Saved entries:
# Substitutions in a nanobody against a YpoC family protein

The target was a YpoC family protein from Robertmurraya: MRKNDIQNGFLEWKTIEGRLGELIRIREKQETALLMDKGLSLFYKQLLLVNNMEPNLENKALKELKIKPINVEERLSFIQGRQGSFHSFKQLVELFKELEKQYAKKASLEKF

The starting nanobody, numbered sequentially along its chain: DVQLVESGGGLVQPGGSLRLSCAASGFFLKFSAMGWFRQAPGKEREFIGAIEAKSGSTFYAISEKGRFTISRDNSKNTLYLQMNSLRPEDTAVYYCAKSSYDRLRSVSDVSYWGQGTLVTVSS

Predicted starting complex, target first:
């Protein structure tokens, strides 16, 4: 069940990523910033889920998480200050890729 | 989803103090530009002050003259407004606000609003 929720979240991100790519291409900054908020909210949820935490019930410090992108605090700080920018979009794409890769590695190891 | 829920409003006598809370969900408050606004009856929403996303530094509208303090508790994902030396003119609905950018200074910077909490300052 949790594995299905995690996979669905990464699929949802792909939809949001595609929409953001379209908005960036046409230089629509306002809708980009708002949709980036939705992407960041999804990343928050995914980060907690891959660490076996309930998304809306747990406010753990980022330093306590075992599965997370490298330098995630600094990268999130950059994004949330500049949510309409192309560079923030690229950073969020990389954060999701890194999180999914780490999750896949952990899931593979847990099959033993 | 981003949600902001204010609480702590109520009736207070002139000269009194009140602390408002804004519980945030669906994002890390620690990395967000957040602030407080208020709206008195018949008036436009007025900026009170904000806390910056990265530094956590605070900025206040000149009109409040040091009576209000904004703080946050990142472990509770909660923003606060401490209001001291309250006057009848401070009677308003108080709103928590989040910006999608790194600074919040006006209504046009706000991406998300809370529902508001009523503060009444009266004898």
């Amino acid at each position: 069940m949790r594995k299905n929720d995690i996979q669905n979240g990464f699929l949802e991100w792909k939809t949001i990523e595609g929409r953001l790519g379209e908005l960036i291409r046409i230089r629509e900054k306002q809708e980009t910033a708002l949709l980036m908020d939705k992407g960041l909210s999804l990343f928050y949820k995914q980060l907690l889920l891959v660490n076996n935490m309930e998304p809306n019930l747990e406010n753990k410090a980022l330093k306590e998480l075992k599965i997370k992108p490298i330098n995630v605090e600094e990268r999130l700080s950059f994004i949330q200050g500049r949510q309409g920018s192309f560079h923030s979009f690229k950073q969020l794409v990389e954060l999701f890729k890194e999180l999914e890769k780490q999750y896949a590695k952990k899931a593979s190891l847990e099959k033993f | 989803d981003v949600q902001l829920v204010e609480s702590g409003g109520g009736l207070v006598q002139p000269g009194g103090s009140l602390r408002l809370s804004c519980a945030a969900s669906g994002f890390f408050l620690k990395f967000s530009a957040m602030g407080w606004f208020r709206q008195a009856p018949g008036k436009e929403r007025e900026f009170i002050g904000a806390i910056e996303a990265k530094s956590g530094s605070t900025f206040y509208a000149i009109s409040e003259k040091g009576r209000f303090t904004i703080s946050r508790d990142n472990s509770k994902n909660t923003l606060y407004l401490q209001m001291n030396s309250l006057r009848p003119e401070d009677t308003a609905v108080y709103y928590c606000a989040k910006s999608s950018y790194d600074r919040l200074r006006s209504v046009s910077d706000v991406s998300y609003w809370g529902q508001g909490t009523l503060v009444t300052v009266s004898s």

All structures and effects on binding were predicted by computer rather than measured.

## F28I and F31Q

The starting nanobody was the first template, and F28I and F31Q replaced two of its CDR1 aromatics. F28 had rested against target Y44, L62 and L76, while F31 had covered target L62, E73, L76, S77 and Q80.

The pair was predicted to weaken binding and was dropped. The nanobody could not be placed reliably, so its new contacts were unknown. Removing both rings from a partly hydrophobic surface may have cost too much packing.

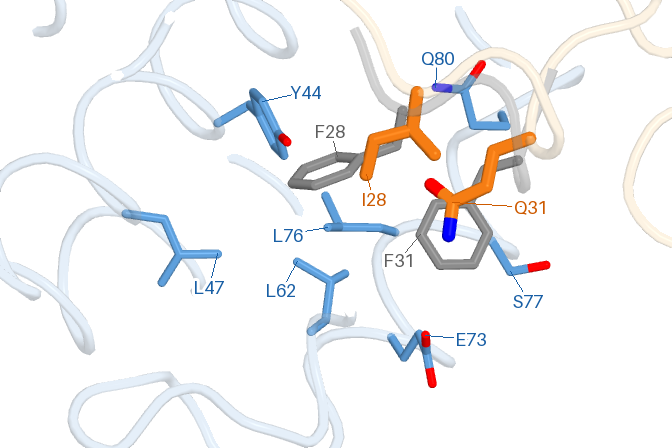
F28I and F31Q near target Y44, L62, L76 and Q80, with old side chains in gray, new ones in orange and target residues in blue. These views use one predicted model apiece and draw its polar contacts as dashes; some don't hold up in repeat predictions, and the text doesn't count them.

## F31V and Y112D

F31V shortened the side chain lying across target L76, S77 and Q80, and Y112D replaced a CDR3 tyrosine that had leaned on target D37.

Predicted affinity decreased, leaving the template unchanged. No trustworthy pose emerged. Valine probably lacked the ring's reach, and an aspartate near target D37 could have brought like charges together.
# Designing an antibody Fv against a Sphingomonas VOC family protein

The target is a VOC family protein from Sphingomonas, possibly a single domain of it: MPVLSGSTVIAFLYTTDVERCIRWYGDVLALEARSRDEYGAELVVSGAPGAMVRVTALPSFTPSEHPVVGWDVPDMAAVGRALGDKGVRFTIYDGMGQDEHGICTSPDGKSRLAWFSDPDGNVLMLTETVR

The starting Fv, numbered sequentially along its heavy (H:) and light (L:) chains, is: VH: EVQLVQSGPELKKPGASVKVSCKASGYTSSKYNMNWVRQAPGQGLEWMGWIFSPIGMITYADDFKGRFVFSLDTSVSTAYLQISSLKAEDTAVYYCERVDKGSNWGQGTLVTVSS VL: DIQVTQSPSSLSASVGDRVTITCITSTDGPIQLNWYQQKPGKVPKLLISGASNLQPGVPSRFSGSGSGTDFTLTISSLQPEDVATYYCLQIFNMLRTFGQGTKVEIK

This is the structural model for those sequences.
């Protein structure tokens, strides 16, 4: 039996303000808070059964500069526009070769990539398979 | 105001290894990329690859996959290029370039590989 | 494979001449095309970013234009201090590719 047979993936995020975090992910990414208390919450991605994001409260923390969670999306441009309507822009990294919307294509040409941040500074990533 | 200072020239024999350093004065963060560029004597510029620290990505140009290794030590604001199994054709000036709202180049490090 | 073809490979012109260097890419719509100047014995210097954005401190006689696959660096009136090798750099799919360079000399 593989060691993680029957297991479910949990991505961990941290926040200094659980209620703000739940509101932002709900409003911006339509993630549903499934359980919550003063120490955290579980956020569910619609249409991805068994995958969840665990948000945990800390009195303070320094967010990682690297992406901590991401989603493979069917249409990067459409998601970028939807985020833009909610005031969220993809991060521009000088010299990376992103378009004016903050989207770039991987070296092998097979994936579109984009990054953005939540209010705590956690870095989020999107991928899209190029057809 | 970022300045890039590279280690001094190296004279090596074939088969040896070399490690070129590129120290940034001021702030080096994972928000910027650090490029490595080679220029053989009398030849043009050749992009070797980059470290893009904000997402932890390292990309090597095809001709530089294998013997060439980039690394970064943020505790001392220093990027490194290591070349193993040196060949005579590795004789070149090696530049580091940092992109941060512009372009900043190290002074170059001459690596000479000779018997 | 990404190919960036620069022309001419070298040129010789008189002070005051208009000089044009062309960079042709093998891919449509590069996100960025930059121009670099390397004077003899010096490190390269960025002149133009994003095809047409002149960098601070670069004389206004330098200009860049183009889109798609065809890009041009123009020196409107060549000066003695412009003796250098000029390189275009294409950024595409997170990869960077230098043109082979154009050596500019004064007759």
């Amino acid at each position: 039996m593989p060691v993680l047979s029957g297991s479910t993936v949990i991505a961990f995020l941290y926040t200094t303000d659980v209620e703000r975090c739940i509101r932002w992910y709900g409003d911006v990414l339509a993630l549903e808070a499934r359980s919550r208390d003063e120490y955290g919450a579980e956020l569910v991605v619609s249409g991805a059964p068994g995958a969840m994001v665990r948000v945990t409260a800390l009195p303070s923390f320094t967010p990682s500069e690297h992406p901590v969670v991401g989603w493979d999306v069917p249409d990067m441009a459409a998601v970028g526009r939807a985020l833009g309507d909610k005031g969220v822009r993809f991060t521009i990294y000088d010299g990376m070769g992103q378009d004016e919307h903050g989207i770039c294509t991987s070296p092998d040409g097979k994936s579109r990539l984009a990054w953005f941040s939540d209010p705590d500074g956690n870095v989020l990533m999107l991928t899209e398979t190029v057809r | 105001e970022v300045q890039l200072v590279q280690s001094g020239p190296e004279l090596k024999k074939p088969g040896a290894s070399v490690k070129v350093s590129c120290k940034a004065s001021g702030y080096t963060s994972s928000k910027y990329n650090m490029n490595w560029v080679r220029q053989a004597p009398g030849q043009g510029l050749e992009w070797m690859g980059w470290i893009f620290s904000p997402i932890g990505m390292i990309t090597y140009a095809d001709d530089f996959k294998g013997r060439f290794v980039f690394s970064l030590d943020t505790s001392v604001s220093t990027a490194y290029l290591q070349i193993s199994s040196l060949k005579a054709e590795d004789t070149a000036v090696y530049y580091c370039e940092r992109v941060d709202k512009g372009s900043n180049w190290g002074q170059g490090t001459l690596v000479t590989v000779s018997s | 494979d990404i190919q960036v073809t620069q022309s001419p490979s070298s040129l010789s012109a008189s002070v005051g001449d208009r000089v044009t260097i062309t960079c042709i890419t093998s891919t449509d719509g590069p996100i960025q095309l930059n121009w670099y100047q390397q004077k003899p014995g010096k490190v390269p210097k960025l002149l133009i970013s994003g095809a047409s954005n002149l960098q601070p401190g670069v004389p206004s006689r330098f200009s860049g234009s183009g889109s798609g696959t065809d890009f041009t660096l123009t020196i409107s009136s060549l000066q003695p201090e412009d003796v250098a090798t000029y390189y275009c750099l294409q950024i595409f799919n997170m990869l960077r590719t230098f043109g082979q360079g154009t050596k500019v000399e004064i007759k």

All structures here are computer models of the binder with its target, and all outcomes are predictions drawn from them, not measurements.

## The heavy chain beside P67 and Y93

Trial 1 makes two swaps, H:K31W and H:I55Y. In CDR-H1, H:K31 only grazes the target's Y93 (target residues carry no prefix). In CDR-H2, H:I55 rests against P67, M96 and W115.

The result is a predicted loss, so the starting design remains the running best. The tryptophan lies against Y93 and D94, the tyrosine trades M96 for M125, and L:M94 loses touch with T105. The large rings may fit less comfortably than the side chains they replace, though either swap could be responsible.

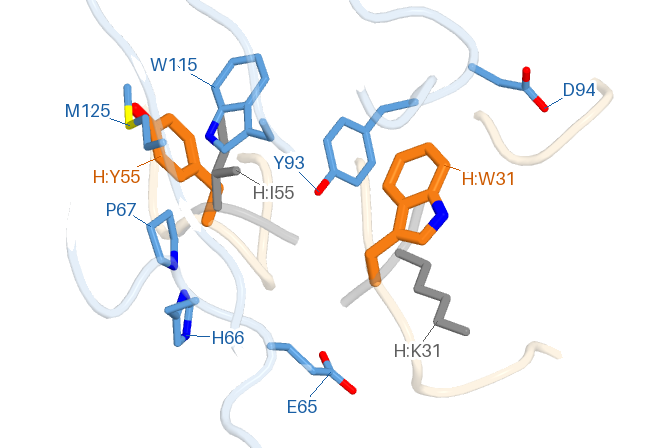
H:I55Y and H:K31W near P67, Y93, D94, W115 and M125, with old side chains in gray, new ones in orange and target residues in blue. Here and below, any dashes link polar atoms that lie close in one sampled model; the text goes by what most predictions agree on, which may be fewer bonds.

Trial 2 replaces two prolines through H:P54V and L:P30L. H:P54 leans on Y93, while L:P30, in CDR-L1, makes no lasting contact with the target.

_WORK ITEM_:
Work out the count of lines in the data above containing the string "YpoC". Give it alone.

_YOUR RESPONSE_:
2